**Task instructions**
Show every line of the records below that contains the word "changes".

►

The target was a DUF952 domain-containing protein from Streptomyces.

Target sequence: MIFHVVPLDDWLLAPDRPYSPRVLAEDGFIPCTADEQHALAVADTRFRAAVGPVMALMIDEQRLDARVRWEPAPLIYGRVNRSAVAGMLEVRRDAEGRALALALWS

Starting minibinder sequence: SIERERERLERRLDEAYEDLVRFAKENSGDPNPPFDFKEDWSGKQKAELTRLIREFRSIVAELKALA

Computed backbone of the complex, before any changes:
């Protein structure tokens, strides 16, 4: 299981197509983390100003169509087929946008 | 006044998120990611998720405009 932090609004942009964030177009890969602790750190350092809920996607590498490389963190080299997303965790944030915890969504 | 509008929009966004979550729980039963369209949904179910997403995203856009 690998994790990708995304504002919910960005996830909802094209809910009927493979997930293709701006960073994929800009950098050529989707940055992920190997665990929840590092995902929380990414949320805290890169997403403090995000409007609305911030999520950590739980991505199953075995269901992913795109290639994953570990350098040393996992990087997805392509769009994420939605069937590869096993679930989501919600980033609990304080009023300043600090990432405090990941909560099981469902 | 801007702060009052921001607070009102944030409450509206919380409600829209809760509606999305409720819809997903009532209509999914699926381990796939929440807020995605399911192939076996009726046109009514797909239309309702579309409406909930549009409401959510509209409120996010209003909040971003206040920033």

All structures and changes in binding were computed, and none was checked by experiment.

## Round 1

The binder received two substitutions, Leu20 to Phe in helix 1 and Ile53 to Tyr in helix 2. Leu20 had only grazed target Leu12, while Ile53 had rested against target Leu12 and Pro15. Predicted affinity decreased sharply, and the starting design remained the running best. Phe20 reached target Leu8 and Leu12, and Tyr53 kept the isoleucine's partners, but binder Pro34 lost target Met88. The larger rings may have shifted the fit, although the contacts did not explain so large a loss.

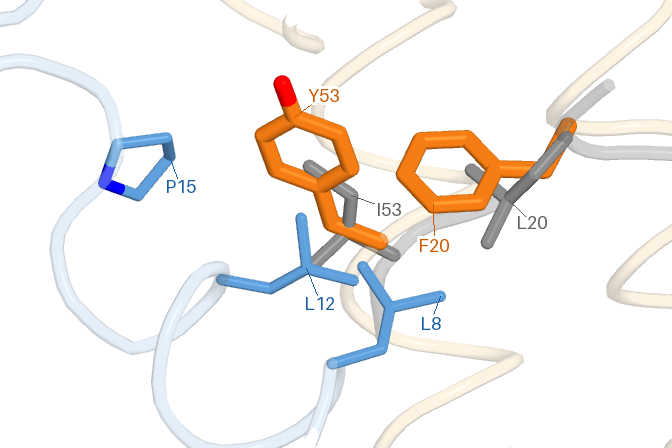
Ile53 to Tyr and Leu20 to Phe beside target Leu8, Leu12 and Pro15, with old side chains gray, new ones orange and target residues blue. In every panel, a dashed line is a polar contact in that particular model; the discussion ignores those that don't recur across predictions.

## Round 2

◄

**Finished exercise**
Computed backbone of the complex, before any changes:
All structures and changes in binding were computed, and none was checked by experiment.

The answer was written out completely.